Lines of the material that include the string "from" should be returned.
── DATA LISTING
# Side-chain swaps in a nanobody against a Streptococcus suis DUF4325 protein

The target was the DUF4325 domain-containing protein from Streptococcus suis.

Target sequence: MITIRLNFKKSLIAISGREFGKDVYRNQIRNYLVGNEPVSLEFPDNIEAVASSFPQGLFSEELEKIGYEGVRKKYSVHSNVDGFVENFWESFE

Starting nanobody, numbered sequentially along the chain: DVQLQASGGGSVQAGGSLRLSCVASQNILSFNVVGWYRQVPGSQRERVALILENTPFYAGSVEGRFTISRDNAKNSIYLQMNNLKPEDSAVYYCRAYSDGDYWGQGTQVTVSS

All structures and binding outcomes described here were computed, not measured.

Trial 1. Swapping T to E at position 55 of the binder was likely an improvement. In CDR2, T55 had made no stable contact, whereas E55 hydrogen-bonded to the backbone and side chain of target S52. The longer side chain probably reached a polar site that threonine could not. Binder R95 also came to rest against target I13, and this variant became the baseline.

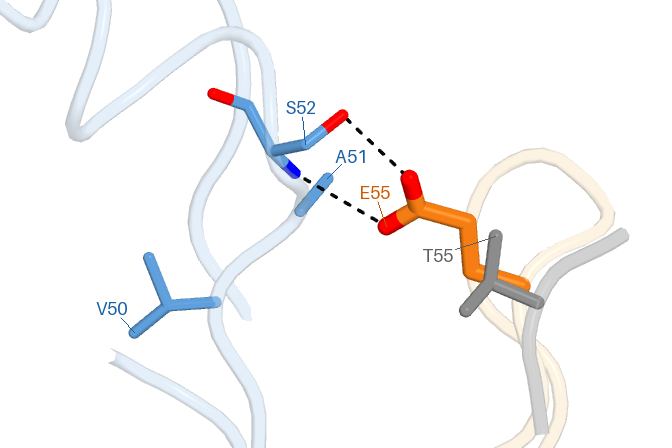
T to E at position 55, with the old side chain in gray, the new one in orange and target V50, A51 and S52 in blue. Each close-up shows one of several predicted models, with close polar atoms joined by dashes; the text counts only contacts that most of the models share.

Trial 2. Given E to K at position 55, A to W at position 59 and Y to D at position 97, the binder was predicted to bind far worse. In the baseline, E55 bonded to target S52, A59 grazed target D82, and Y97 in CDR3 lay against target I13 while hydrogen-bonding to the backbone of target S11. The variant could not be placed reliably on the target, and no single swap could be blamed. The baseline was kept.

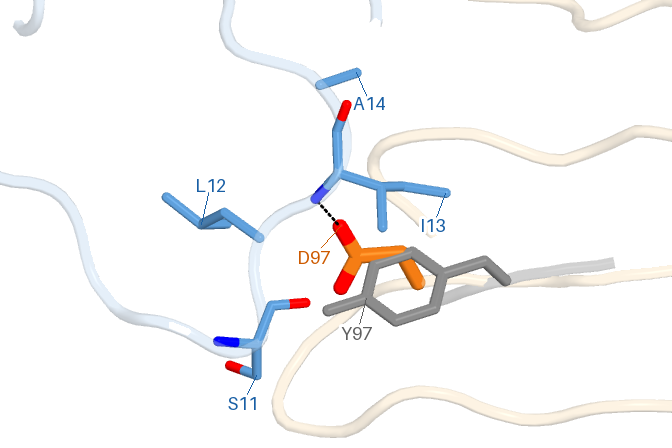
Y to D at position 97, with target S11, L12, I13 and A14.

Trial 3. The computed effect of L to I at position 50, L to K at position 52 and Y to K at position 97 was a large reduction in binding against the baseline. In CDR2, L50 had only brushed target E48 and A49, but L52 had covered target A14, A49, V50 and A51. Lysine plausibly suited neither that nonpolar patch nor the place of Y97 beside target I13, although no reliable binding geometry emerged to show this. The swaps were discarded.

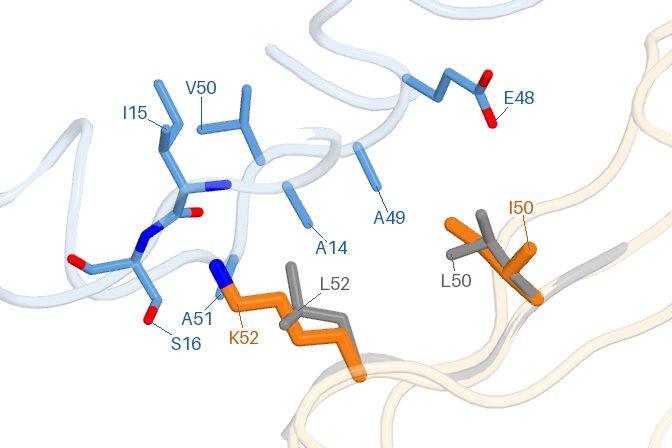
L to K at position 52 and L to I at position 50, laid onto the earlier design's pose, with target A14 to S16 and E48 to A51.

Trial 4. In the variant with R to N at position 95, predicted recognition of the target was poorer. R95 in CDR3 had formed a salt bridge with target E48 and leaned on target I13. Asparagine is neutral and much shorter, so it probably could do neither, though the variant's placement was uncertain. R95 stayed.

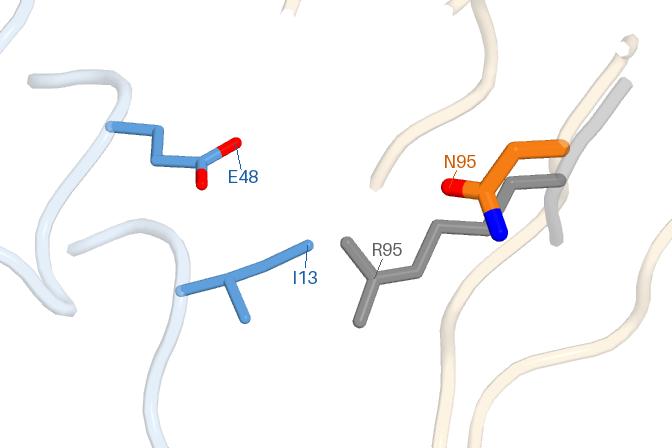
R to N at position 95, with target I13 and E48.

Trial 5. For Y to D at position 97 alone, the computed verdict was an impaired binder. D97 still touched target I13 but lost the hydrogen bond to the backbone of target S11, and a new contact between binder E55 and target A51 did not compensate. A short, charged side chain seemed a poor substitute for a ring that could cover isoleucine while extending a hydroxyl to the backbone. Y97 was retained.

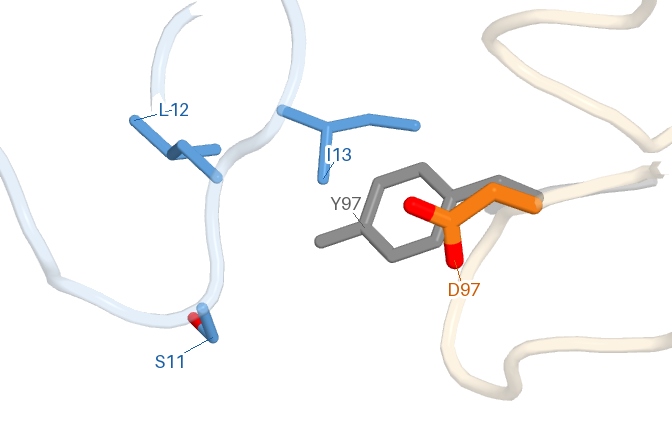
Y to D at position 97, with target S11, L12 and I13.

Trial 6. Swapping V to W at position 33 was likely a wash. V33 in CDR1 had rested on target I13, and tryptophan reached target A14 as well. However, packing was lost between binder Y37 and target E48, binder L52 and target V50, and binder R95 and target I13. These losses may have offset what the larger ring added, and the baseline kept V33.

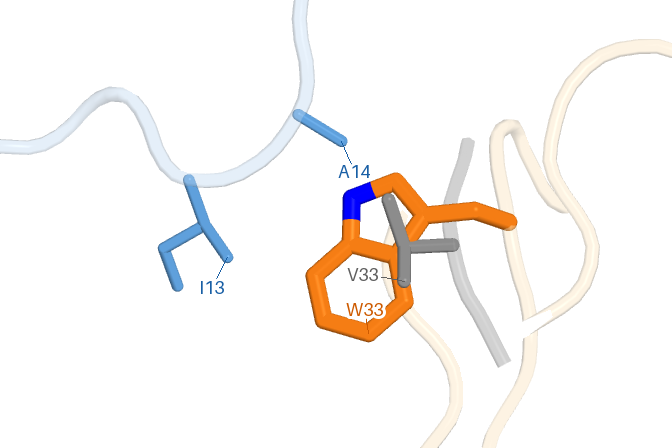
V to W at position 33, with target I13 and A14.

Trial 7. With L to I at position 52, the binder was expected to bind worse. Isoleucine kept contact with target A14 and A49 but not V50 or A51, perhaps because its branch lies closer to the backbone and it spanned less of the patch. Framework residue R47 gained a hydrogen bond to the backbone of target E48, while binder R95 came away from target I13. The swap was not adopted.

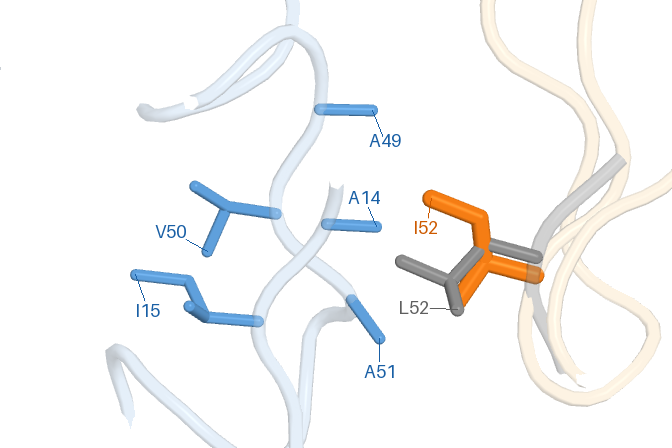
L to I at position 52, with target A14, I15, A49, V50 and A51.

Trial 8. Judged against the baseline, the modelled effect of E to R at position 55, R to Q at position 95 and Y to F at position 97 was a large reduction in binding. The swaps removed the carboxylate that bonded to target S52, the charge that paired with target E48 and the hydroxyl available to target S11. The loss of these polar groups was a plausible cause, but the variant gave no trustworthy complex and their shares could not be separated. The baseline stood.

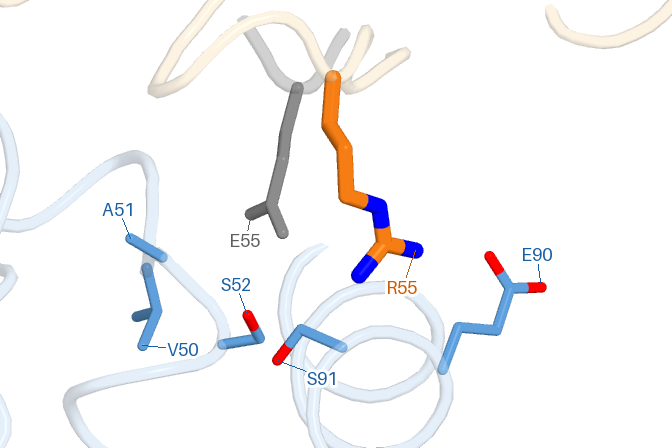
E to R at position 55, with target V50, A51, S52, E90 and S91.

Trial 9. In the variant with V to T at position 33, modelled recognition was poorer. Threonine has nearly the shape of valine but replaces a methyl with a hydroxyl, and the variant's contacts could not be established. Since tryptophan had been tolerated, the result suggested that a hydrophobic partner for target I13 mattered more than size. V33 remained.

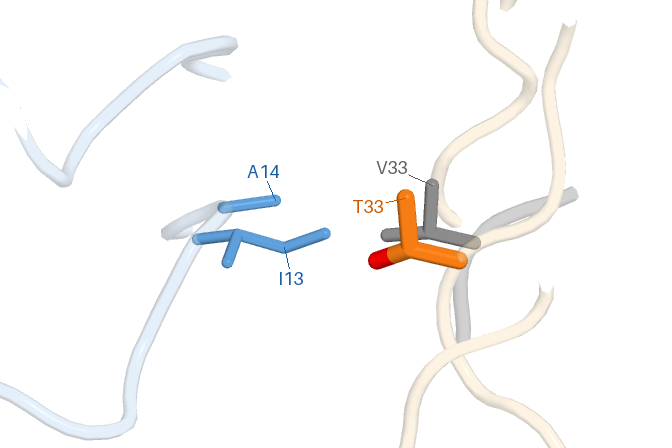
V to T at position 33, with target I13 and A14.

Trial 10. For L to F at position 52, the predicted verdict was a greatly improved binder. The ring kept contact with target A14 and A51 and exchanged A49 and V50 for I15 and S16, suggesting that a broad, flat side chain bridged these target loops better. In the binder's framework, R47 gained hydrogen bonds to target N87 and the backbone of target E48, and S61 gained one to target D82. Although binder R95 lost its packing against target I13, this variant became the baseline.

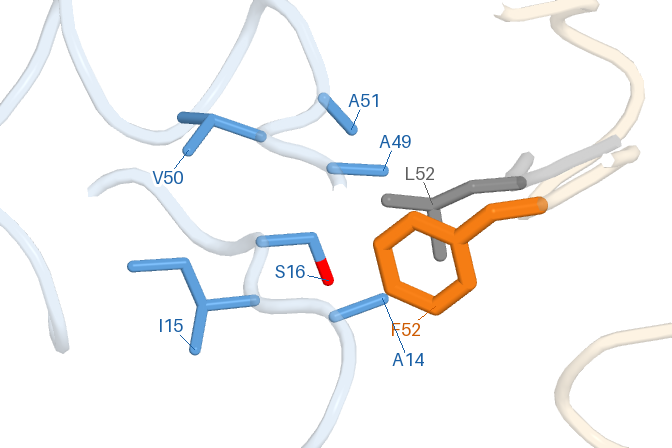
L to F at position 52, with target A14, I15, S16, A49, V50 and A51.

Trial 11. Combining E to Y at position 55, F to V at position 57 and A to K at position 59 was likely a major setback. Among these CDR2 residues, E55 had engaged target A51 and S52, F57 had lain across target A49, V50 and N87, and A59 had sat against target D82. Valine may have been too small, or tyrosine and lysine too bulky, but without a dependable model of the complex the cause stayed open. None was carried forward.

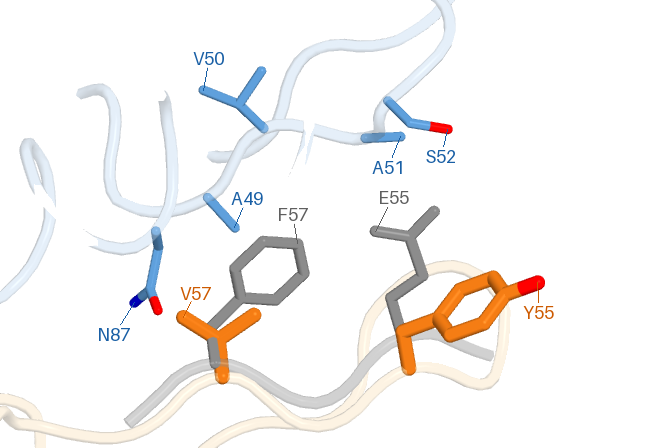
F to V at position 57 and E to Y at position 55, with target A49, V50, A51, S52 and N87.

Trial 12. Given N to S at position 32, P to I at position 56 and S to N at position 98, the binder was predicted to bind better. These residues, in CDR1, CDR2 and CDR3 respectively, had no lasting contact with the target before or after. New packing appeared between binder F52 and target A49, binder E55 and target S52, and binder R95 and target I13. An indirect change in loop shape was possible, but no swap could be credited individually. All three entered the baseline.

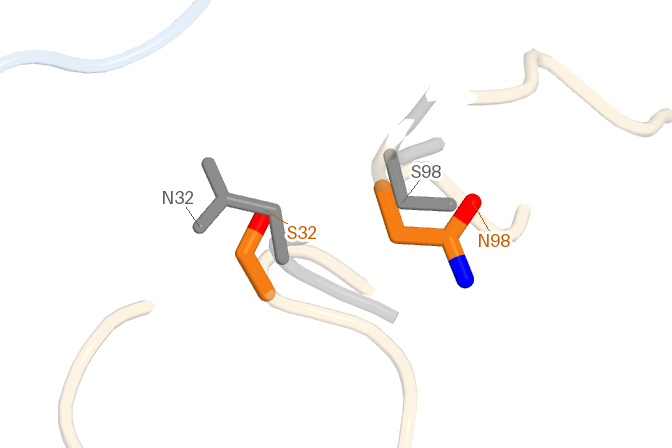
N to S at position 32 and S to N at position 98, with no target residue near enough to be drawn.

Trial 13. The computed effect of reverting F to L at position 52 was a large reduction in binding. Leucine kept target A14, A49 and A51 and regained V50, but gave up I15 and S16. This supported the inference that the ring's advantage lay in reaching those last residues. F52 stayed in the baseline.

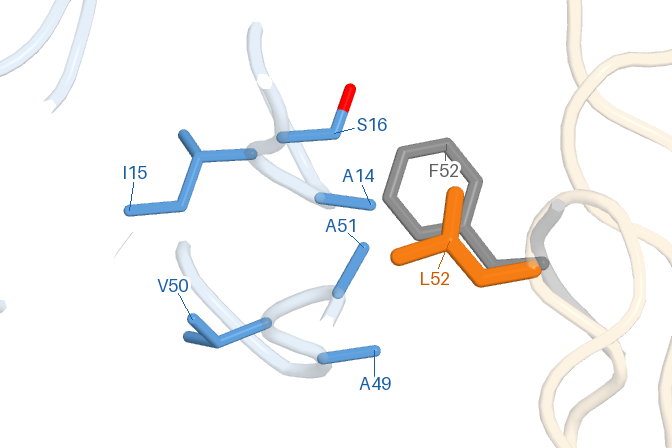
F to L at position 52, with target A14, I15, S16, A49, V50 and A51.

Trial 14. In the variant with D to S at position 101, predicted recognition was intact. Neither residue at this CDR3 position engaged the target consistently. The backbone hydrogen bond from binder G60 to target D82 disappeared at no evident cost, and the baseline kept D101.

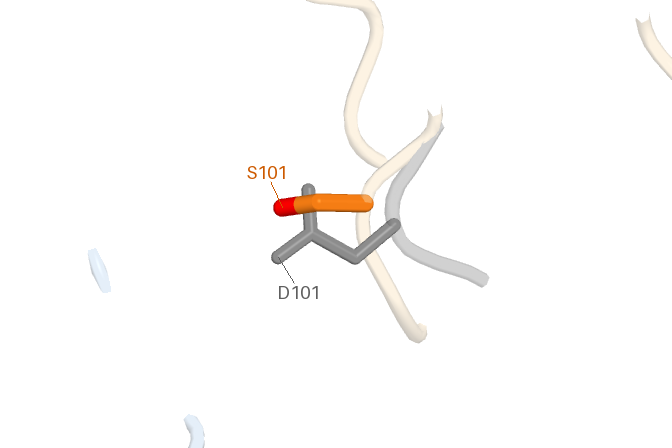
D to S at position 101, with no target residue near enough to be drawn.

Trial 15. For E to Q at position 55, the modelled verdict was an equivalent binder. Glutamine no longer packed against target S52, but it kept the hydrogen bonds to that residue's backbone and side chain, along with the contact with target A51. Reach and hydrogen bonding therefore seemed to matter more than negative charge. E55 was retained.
────
▶ **RESPONSE**:
The target was the DUF4325 domain-containing protein from Streptococcus suis.
Trial 7. With L to I at position 52, the binder was expected to bind worse. Isoleucine kept contact with target A14 and A49 but not V50 or A51, perhaps because its branch lies closer to the backbone and it spanned less of the patch. Framework residue R47 gained a hydrogen bond to the backbone of target E48, while binder R95 came away from target I13. The swap was not adopted.
Trial 14. In the variant with D to S at position 101, predicted recognition was intact. Neither residue at this CDR3 position engaged the target consistently. The backbone hydrogen bond from binder G60 to target D82 disappeared at no evident cost, and the baseline kept D101.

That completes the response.